_TASK INSTRUCTIONS_
Copy out each line featuring the string "acid" from the entries beneath.

_TASK MATERIAL_
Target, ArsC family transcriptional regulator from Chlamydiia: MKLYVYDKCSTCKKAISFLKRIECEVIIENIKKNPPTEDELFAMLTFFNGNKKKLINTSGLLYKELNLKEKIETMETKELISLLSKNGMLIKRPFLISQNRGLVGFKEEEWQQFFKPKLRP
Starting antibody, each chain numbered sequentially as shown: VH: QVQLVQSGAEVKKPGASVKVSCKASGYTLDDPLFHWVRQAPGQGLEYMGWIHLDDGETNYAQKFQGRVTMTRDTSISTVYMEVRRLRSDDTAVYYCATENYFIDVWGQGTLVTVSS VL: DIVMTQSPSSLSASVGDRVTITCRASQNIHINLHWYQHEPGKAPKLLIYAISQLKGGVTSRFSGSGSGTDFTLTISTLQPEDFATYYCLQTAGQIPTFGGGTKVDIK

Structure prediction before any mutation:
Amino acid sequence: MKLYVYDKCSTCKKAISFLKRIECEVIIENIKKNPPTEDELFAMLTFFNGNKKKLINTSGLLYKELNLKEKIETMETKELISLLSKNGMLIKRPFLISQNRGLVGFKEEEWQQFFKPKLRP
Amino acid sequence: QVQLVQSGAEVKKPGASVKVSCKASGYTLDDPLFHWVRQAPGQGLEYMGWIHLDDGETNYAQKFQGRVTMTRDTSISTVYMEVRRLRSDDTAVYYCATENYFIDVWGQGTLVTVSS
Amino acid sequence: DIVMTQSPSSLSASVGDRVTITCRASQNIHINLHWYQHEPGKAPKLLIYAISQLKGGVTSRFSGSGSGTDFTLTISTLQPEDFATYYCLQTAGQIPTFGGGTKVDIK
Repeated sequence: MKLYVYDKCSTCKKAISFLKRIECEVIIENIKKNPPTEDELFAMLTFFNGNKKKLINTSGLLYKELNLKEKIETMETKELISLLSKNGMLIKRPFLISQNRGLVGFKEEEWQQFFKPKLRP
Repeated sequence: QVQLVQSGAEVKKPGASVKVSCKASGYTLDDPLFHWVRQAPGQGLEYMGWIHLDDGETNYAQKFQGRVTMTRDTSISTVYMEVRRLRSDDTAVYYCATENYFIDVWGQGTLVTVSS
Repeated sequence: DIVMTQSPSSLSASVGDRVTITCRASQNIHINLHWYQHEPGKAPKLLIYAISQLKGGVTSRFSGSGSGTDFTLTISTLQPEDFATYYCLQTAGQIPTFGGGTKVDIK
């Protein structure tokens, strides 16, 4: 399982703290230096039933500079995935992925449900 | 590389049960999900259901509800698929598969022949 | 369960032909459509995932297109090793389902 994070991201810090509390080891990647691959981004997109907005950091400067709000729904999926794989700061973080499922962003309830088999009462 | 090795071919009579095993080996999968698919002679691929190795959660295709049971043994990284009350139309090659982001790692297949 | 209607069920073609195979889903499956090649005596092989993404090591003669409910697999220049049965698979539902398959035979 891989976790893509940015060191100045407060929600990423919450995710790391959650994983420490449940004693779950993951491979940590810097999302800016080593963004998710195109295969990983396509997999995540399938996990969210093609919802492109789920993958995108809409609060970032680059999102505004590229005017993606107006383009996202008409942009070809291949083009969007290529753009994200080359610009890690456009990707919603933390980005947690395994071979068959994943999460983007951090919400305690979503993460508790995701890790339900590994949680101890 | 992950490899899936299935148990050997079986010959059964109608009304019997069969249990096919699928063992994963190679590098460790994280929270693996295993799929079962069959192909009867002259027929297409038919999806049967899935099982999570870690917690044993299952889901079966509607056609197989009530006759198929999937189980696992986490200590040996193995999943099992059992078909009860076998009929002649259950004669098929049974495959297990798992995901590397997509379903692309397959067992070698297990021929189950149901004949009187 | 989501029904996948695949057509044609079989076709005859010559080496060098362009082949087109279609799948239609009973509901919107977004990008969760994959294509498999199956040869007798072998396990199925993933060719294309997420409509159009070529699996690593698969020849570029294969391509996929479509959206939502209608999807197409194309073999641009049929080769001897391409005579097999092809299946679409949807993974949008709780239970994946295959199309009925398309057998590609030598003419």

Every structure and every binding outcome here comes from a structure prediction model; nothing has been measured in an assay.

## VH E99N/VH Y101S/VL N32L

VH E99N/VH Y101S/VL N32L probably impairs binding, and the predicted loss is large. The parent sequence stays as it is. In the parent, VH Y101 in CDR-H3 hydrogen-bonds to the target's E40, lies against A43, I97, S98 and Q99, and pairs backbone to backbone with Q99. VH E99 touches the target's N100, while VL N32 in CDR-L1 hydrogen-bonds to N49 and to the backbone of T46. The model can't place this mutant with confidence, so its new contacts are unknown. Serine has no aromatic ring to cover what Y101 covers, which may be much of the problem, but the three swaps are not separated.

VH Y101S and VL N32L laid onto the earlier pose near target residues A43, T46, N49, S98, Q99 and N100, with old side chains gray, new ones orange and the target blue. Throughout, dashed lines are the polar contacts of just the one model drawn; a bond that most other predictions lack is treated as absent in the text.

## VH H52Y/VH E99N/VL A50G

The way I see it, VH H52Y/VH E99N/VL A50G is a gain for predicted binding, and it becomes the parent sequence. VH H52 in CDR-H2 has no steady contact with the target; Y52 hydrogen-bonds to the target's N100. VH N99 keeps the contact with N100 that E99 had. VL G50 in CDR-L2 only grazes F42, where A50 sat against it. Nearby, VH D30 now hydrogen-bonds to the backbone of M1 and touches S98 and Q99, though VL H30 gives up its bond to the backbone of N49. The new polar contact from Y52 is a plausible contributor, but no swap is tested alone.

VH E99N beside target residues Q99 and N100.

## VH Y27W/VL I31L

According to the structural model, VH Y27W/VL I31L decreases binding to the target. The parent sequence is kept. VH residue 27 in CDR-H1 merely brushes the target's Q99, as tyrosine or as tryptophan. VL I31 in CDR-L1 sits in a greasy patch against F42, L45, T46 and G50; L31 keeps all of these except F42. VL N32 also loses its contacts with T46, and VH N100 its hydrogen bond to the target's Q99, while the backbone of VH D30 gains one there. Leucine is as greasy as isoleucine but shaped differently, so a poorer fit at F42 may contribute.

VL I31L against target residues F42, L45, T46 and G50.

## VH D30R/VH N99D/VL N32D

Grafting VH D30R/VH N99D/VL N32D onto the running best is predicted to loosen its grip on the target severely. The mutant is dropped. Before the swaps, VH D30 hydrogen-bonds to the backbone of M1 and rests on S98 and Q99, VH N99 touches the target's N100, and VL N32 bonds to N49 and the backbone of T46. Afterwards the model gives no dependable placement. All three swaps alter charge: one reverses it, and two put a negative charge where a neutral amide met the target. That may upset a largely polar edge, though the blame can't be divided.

_ANSWER SPACE_
Amino acid sequence: MKLYVYDKCSTCKKAISFLKRIECEVIIENIKKNPPTEDELFAMLTFFNGNKKKLINTSGLLYKELNLKEKIETMETKELISLLSKNGMLIKRPFLISQNRGLVGFKEEEWQQFFKPKLRP
Amino acid sequence: QVQLVQSGAEVKKPGASVKVSCKASGYTLDDPLFHWVRQAPGQGLEYMGWIHLDDGETNYAQKFQGRVTMTRDTSISTVYMEVRRLRSDDTAVYYCATENYFIDVWGQGTLVTVSS
Amino acid sequence: DIVMTQSPSSLSASVGDRVTITCRASQNIHINLHWYQHEPGKAPKLLIYAISQLKGGVTSRFSGSGSGTDFTLTISTLQPEDFATYYCLQTAGQIPTFGGGTKVDIK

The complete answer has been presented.